Aviones de combate del portaaviones USS Nimitz, desplegado en el Caribe como parte de la presión a Cuba por parte de Estados Unidos, realizaron pruebas de ataque a blancos simulados en el Golfo de América.
A través de un post del Comando Sur, Periódico Cubano confirmó que las aeronaves utilizadas en estas pruebas fueron F/A-18E Super Hornet, cazas multifuncionales de fabricación estadounidense diseñados para operar desde portaaviones y cumplir misiones de combate aire-aire, ataque a objetivos terrestres, apoyo naval y reconocimiento.

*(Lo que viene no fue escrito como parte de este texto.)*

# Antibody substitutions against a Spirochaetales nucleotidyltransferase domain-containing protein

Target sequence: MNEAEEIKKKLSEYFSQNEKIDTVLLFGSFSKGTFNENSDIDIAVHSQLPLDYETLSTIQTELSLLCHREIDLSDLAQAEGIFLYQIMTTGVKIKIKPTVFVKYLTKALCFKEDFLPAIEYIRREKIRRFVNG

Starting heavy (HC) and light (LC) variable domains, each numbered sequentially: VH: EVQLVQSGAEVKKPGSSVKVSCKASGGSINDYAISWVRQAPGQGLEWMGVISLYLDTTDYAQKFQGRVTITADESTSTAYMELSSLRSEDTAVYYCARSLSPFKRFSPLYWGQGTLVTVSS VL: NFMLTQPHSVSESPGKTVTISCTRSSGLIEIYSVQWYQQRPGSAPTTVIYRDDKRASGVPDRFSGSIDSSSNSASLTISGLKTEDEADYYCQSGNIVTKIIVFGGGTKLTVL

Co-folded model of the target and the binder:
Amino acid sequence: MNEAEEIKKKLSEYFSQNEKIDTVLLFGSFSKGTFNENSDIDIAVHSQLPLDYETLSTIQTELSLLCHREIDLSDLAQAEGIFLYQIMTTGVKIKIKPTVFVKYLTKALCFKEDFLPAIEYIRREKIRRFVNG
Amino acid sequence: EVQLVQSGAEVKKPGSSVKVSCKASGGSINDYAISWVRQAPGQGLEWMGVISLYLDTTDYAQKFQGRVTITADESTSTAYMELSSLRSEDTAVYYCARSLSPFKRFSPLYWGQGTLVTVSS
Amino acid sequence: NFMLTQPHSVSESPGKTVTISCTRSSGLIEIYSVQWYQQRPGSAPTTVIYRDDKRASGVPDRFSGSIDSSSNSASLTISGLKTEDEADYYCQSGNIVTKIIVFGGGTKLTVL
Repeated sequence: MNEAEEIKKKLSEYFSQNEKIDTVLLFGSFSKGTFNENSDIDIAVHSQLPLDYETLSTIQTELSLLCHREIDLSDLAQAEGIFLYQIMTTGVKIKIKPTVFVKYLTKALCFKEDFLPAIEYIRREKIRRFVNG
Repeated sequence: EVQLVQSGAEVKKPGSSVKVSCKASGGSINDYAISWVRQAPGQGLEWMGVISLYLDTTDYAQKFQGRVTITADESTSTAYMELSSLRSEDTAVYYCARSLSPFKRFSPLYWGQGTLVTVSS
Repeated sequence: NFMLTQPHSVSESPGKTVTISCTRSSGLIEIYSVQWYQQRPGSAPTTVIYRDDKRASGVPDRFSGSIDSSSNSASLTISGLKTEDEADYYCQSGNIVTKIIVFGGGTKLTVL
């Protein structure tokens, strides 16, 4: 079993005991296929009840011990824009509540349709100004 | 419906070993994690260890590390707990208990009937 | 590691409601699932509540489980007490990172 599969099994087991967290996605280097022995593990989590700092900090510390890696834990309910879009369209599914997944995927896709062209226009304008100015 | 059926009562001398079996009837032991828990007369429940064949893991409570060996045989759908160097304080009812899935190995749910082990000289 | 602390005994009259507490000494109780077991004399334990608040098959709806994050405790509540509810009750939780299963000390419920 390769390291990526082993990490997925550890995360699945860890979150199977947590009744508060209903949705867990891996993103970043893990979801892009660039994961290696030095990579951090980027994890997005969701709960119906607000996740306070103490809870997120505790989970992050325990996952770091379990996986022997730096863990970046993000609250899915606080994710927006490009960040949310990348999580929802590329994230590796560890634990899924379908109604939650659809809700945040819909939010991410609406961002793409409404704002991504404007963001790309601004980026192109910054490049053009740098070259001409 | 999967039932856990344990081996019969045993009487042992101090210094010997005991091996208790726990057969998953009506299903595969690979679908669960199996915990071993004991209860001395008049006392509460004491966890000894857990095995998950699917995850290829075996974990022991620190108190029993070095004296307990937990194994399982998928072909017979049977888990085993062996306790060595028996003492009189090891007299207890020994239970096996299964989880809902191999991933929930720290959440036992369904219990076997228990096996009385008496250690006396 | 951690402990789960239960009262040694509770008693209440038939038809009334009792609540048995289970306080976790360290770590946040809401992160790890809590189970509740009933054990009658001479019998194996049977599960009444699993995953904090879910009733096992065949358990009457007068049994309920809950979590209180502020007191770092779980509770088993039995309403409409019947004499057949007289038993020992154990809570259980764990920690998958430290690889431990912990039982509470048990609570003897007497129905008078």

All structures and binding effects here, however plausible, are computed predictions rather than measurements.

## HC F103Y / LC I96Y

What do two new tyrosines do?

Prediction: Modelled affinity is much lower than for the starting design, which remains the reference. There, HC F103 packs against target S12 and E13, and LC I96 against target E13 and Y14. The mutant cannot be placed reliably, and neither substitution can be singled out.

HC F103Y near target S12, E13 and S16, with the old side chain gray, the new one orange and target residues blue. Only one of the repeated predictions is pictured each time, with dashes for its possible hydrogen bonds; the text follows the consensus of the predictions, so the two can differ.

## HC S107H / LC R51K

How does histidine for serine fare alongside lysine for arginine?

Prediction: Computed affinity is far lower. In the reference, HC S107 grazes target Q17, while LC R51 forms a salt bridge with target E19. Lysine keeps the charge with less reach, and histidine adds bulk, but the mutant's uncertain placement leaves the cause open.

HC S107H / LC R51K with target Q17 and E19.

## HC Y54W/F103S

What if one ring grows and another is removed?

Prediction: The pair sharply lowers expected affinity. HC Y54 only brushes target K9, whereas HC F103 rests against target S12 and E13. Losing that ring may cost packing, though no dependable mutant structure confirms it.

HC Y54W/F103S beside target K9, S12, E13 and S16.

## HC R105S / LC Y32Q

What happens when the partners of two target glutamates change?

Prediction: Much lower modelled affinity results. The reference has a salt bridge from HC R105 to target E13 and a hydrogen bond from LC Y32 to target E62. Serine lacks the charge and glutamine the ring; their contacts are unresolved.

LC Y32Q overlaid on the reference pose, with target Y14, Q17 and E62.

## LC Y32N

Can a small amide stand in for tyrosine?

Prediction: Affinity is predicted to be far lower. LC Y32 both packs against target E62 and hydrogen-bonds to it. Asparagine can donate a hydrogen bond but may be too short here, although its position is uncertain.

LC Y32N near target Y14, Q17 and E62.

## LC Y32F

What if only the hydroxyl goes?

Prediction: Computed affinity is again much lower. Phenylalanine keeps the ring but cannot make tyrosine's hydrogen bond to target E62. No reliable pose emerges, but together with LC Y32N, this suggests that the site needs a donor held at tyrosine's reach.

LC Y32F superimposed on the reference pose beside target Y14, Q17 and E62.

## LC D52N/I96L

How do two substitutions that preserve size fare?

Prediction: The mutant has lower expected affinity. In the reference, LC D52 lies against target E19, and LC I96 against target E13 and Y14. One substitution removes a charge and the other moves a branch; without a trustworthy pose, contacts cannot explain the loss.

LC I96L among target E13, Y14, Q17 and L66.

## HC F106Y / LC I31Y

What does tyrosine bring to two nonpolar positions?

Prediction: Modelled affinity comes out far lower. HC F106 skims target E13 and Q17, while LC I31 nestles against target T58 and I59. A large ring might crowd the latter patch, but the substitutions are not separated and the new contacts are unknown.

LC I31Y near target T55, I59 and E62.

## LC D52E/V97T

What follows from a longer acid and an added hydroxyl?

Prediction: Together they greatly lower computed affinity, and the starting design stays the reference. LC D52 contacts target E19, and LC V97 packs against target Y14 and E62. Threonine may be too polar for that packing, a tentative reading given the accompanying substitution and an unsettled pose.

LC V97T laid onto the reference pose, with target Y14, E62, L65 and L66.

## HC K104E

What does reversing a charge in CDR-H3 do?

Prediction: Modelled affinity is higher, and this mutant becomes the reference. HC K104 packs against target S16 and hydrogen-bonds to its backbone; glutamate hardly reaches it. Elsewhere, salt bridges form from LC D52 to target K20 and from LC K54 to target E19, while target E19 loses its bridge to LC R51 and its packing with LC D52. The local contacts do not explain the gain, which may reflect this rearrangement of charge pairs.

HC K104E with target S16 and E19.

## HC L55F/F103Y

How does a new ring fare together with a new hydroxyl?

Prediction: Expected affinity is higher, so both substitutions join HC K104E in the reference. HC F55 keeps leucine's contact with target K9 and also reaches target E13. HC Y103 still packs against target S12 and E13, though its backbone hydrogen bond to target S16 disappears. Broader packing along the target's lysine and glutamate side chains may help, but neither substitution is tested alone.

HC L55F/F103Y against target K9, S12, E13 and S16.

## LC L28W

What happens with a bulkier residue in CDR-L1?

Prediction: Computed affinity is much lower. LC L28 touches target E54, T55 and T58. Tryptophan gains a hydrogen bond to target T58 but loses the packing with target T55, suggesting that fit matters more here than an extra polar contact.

Es una versión más moderna y de mayor tamaño que el F/A-18 Hornet original, con mayor autonomía, capacidad de carga y sistemas avanzados de radar, navegación y guerra electrónica.

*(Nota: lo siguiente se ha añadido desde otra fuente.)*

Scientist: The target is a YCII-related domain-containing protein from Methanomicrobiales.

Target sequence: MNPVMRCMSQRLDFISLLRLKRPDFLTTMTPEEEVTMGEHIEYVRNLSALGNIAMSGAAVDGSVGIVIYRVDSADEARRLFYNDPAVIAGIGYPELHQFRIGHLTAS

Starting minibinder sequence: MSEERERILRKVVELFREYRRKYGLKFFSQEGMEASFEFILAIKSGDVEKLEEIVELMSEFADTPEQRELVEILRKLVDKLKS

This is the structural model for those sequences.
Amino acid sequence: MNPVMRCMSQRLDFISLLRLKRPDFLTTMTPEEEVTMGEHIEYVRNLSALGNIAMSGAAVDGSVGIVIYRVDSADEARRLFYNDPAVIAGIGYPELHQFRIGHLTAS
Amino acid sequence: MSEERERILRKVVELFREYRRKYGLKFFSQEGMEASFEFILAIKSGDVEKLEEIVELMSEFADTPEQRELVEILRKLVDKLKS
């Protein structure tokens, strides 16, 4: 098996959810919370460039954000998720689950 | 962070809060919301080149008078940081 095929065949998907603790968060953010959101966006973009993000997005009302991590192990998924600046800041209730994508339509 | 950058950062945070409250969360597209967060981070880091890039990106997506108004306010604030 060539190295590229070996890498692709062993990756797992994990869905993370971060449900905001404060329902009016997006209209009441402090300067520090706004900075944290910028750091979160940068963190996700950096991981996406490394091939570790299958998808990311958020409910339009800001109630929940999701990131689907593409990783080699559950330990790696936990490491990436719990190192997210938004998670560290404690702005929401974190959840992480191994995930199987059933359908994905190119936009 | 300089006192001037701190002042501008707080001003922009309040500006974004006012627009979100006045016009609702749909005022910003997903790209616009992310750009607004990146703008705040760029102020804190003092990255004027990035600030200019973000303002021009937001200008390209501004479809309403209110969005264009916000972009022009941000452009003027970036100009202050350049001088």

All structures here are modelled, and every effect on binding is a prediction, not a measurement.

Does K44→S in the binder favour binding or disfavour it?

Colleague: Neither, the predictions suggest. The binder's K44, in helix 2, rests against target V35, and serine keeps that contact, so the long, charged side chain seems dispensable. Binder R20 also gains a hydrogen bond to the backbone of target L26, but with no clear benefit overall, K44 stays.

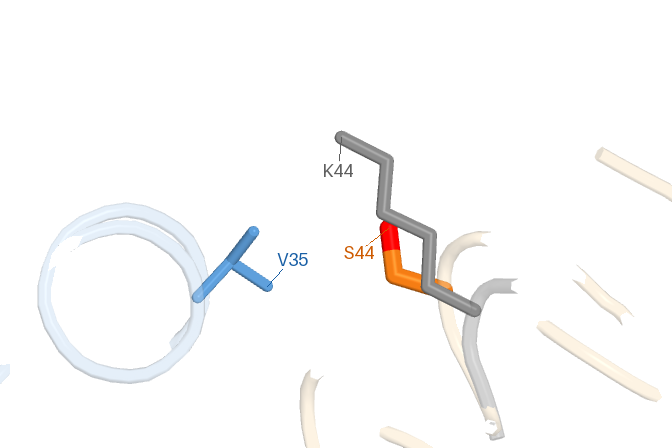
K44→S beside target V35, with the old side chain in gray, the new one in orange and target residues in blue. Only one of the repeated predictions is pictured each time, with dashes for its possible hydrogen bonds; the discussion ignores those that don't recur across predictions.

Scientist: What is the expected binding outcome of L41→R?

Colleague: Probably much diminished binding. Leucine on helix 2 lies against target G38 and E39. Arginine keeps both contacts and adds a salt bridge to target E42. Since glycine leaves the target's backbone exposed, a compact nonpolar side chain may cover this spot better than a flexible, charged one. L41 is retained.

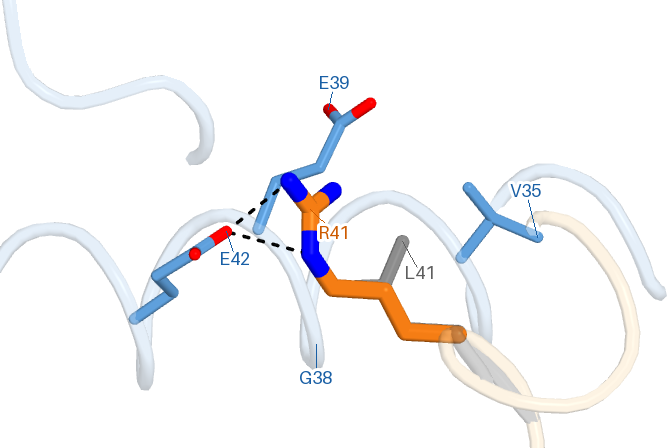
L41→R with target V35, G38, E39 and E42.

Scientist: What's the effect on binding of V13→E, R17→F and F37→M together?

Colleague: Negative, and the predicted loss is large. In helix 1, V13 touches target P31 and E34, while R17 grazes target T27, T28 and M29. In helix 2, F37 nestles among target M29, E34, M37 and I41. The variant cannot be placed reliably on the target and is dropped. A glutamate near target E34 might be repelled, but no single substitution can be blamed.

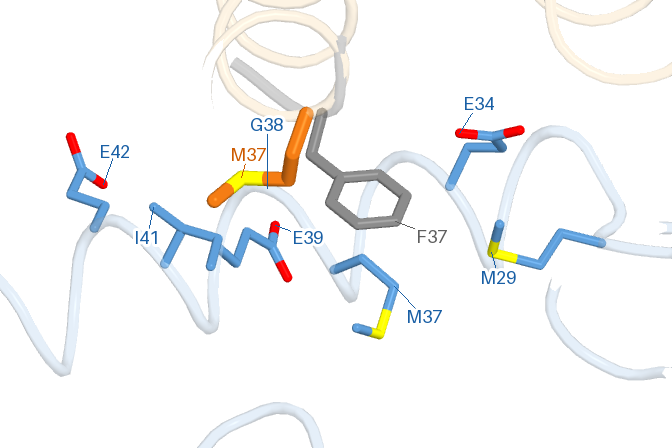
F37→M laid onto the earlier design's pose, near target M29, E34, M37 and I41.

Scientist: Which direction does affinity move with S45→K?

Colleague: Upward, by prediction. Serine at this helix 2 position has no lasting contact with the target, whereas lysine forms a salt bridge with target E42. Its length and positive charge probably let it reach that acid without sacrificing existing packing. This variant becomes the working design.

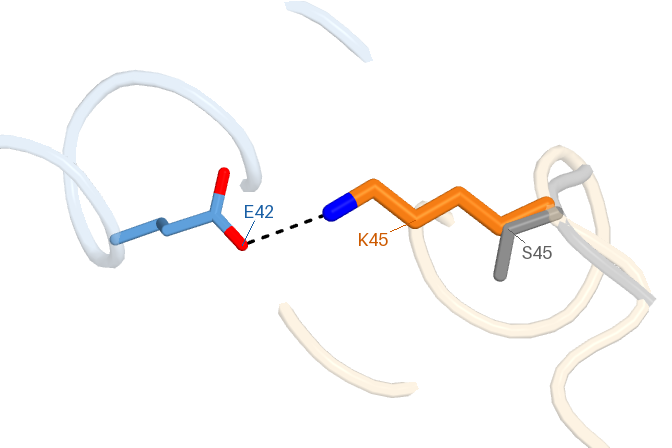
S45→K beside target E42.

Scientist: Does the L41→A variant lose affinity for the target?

Estas unidades aéreas realizaron sus ejercicios lanzando bombas MK12/BLU-111. Por su peso, carga explosiva y estructura metálica, estas municiones tienen capacidad para causar daños severos en vehículos, posiciones militares, instalaciones ligeras, pistas, depósitos y concentraciones de material.
On target 🎯💥
From the flight deck of USS Nimitz (CVN 68), F/A-18E Super Hornets attached to the “Kestrels” of Strike Fighter Squadron (VFA) 137, release MK12/BLU-111 aircraft bombs on simulated targets during an air power demonstration over the Gulf of America.

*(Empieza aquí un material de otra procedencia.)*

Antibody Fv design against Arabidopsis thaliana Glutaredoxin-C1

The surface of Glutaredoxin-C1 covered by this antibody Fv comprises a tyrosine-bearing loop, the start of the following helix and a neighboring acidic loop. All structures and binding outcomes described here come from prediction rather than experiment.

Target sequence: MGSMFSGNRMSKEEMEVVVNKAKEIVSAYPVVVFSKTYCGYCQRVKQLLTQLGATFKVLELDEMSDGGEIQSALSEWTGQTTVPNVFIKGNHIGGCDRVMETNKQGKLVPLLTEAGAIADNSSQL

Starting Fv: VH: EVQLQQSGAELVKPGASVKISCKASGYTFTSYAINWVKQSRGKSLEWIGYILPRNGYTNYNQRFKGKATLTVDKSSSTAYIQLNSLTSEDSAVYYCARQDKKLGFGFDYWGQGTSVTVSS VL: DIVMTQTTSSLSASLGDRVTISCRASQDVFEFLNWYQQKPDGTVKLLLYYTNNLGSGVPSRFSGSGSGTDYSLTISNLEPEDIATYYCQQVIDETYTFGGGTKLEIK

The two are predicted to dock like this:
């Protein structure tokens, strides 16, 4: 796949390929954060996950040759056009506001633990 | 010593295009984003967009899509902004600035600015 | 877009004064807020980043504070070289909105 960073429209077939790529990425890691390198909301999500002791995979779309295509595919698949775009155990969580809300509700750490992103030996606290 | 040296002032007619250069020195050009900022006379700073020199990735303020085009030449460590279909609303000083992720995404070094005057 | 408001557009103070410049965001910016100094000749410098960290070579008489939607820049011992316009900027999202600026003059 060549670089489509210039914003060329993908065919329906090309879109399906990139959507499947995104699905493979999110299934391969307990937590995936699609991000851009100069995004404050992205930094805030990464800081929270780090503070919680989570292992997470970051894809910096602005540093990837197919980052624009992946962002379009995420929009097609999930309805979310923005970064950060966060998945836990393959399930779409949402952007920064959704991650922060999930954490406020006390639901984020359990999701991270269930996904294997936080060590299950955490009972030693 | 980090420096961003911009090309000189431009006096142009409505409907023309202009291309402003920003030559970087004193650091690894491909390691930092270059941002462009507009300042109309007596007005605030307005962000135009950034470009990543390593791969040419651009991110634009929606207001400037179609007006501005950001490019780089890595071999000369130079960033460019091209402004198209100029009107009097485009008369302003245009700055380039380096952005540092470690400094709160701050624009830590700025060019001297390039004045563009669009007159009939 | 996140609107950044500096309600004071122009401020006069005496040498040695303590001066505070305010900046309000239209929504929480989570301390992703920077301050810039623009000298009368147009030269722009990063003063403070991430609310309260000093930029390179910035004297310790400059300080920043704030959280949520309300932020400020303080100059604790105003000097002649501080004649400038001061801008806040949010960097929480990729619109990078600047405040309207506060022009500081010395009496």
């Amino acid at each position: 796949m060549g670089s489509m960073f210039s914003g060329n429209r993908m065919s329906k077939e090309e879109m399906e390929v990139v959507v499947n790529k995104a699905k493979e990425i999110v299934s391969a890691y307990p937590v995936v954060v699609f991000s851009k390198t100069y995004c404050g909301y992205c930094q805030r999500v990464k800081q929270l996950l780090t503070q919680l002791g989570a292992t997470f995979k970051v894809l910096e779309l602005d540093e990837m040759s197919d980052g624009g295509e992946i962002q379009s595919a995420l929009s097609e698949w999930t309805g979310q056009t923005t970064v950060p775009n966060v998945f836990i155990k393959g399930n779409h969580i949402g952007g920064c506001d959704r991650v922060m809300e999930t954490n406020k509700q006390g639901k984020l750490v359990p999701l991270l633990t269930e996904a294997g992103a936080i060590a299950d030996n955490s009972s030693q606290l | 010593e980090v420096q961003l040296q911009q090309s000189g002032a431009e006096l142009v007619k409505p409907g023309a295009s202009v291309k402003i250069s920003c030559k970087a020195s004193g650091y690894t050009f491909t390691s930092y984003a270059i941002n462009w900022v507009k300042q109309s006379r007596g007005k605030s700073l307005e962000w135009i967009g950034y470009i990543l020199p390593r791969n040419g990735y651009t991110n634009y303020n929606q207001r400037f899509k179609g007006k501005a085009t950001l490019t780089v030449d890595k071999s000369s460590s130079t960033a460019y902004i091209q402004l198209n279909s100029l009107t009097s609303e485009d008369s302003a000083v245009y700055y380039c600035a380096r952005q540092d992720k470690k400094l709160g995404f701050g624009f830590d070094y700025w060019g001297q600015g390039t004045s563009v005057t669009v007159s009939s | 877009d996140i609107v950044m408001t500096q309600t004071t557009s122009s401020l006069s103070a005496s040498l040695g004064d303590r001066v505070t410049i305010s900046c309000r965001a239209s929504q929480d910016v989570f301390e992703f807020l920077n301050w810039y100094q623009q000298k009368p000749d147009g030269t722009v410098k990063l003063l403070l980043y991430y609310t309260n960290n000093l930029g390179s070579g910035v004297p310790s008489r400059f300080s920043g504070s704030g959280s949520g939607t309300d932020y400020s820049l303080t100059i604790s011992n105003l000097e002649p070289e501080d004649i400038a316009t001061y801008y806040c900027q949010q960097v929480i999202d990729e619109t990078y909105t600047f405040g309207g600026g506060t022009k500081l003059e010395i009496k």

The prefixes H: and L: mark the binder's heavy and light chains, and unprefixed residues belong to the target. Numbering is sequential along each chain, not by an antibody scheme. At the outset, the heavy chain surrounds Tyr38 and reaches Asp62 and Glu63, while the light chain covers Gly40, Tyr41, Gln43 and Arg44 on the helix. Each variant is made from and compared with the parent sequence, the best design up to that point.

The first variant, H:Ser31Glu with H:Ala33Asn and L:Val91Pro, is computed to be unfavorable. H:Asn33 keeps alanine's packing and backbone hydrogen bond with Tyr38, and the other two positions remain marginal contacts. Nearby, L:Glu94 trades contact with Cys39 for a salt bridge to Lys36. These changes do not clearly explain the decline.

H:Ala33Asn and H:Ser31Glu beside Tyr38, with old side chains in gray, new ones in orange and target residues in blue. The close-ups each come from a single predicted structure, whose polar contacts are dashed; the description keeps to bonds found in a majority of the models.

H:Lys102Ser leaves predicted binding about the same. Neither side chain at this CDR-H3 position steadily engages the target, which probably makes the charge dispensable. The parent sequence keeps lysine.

U.S. military… pic.twitter.com/3FYjrC29Qm
— U.S. Navy (@USNavy) June 16, 2026
Las imágenes difundidas muestran el lanzamiento de armamento aire-superficie durante ejercicios diseñados para medir capacidad de respuesta, precisión y coordinación operativa en un escenario de combate simulado.
El despliegue se produce bajo operaciones dirigidas por el Departamento de Guerra y en apoyo a las prioridades declaradas por la administración estadounidense: interrumpir el tráfico ilícito de drogas, disuadir a actores hostiles y proteger el territorio nacional mediante una presencia militar continua en la región.
El USS Nimitz es uno de los símbolos más visibles del poder naval estadounidense. Se trata de un portaaviones nuclear de unos 332 metros de eslora, con capacidad para operar entre 70 y 90 aeronaves. Su ala aérea puede incluir cazas F/A-18 Super Hornet, aviones de guerra electrónica EA-18G Growler, aeronaves de alerta temprana E-2 Hawkeye y helicópteros MH-60 Seahawk.
Este tipo de buque no opera de forma aislada. Normalmente integra un grupo de combate compuesto por destructores lanzamisiles, buques de apoyo, unidades de defensa antiaérea y antisubmarina, e incluso submarinos nucleares de ataque. Esa estructura le permite sostener operaciones prolongadas y proyectar fuerza en áreas estratégicas sin depender de bases terrestres cercanas.
La presencia del Nimitz en el Caribe ocurre en un momento de fuerte presión sobre la cúpula histórica del castrismo. Su llegada coincidió con la emisión de cargos formales en Estados Unidos contra el expresidente Raúl Castro por el derribo de las avionetas de Hermanos al Rescate, ocurrido el 24 de febrero de 1996.
Aquel ataque dejó cuatro muertos: Armando Alejandre Jr., Mario de la Peña, Carlos Costa y Pablo Morales. Las aeronaves civiles, pertenecientes a una organización del exilio cubano en Miami, fueron derribadas por aviones militares cubanos. El caso se convirtió en uno de los episodios más graves en la historia reciente de las relaciones entre Washington y La Habana.
Raúl Castro enfrenta siete cargos criminales en EEUU. Entre ellos figuran conspiración para matar a ciudadanos estadounidenses, cuatro cargos de asesinato y dos por destrucción de aeronaves. Otros acusados son Lorenzo Alberto Pérez-Pérez, Emilio José Palacio Blanco, José Fidel Gual Barzaga, Raúl Simanca Cárdenas y Luis Raúl González-Pardo Rodríguez.
El fiscal general interino Todd Blanche afirmó que la acusación no busca un efecto simbólico, sino abrir el camino para que Castro comparezca ante una corte federal. “No hicimos esto para una acusación de exhibición”, declaró en una entrevista con Fox News, al insistir en que Washington hará todo lo posible para llevarlo ante la justicia.
La senadora republicana Ashley Moody también sostuvo que el encausamiento representa un primer paso hacia un eventual juicio, aunque reconoció que el proceso será complejo por la negativa histórica del régimen cubano a entregar a sus altos funcionarios.